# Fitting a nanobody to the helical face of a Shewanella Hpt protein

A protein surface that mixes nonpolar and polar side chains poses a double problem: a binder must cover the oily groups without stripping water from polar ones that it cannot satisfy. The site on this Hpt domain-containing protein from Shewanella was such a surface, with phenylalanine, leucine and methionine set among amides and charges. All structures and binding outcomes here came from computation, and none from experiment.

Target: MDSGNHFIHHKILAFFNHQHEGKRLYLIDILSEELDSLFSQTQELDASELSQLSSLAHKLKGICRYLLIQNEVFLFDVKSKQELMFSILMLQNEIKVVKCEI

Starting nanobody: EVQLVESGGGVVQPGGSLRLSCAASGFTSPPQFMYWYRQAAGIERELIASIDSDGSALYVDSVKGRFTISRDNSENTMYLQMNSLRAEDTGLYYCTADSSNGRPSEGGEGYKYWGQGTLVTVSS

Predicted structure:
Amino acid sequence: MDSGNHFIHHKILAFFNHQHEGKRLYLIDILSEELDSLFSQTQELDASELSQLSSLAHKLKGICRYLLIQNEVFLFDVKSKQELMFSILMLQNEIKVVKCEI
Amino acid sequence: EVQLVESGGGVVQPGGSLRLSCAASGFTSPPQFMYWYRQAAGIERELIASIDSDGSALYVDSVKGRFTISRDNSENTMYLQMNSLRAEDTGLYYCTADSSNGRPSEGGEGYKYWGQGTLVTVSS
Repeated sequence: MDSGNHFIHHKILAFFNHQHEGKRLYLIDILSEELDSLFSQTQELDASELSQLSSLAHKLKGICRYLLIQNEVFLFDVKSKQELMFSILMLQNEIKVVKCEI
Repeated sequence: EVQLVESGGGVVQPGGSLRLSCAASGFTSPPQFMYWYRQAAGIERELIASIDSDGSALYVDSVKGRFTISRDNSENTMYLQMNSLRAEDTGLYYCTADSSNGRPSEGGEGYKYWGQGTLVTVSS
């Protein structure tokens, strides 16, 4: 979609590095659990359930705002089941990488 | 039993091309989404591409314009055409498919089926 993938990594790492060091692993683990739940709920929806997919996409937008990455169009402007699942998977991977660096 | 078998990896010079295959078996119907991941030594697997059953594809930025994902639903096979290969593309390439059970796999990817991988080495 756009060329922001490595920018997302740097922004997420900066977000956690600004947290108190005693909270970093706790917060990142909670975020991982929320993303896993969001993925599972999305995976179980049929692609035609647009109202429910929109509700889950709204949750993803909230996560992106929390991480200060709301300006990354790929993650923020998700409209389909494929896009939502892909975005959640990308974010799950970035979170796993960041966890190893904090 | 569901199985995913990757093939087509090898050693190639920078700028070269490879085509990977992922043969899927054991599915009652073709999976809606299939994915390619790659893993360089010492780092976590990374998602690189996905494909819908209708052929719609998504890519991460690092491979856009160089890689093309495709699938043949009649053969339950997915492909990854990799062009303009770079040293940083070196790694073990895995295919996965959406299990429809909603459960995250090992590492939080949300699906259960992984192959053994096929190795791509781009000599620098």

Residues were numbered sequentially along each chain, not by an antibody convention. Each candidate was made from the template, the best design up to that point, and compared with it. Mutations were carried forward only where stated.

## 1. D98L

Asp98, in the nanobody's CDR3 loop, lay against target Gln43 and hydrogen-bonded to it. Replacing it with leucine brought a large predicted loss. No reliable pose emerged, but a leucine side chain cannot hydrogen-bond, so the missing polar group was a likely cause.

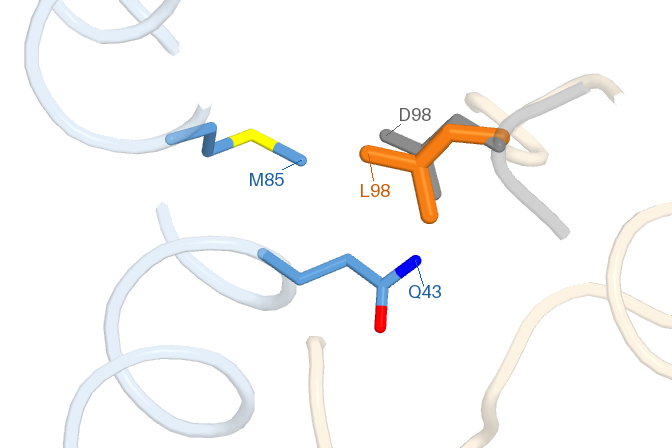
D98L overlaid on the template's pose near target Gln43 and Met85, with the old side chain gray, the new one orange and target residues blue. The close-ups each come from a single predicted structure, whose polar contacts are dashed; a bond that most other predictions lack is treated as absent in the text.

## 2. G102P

• _Prompt_
The full data, repeated exactly and stripped of its pictures, is the expected answer.

• _Answer for the task_
# Fitting a nanobody to the helical face of a Shewanella Hpt protein

A protein surface that mixes nonpolar and polar side chains poses a double problem: a binder must cover the oily groups without stripping water from polar ones that it cannot satisfy. The site on this Hpt domain-containing protein from Shewanella was such a surface, with phenylalanine, leucine and methionine set among amides and charges. All structures and binding outcomes here came from computation, and none from experiment.

Target: MDSGNHFIHHKILAFFNHQHEGKRLYLIDILSEELDSLFSQTQELDASELSQLSSLAHKLKGICRYLLIQNEVFLFDVKSKQELMFSILMLQNEIKVVKCEI

Starting nanobody: EVQLVESGGGVVQPGGSLRLSCAASGFTSPPQFMYWYRQAAGIERELIASIDSDGSALYVDSVKGRFTISRDNSENTMYLQMNSLRAEDTGLYYCTADSSNGRPSEGGEGYKYWGQGTLVTVSS

Predicted structure:
Amino acid sequence: MDSGNHFIHHKILAFFNHQHEGKRLYLIDILSEELDSLFSQTQELDASELSQLSSLAHKLKGICRYLLIQNEVFLFDVKSKQELMFSILMLQNEIKVVKCEI
Amino acid sequence: EVQLVESGGGVVQPGGSLRLSCAASGFTSPPQFMYWYRQAAGIERELIASIDSDGSALYVDSVKGRFTISRDNSENTMYLQMNSLRAEDTGLYYCTADSSNGRPSEGGEGYKYWGQGTLVTVSS
Repeated sequence: MDSGNHFIHHKILAFFNHQHEGKRLYLIDILSEELDSLFSQTQELDASELSQLSSLAHKLKGICRYLLIQNEVFLFDVKSKQELMFSILMLQNEIKVVKCEI
Repeated sequence: EVQLVESGGGVVQPGGSLRLSCAASGFTSPPQFMYWYRQAAGIERELIASIDSDGSALYVDSVKGRFTISRDNSENTMYLQMNSLRAEDTGLYYCTADSSNGRPSEGGEGYKYWGQGTLVTVSS
């Protein structure tokens, strides 16, 4: 979609590095659990359930705002089941990488 | 039993091309989404591409314009055409498919089926 993938990594790492060091692993683990739940709920929806997919996409937008990455169009402007699942998977991977660096 | 078998990896010079295959078996119907991941030594697997059953594809930025994902639903096979290969593309390439059970796999990817991988080495 756009060329922001490595920018997302740097922004997420900066977000956690600004947290108190005693909270970093706790917060990142909670975020991982929320993303896993969001993925599972999305995976179980049929692609035609647009109202429910929109509700889950709204949750993803909230996560992106929390991480200060709301300006990354790929993650923020998700409209389909494929896009939502892909975005959640990308974010799950970035979170796993960041966890190893904090 | 569901199985995913990757093939087509090898050693190639920078700028070269490879085509990977992922043969899927054991599915009652073709999976809606299939994915390619790659893993360089010492780092976590990374998602690189996905494909819908209708052929719609998504890519991460690092491979856009160089890689093309495709699938043949009649053969339950997915492909990854990799062009303009770079040293940083070196790694073990895995295919996965959406299990429809909603459960995250090992590492939080949300699906259960992984192959053994096929190795791509781009000599620098």

Residues were numbered sequentially along each chain, not by an antibody convention. Each candidate was made from the template, the best design up to that point, and compared with it. Mutations were carried forward only where stated.

## 1. D98L

Asp98, in the nanobody's CDR3 loop, lay against target Gln43 and hydrogen-bonded to it. Replacing it with leucine brought a large predicted loss. No reliable pose emerged, but a leucine side chain cannot hydrogen-bond, so the missing polar group was a likely cause.

D98L overlaid on the template's pose near target Gln43 and Met85, with the old side chain gray, the new one orange and target residues blue. The close-ups each come from a single predicted structure, whose polar contacts are dashed; a bond that most other predictions lack is treated as absent in the text.

## 2. G102P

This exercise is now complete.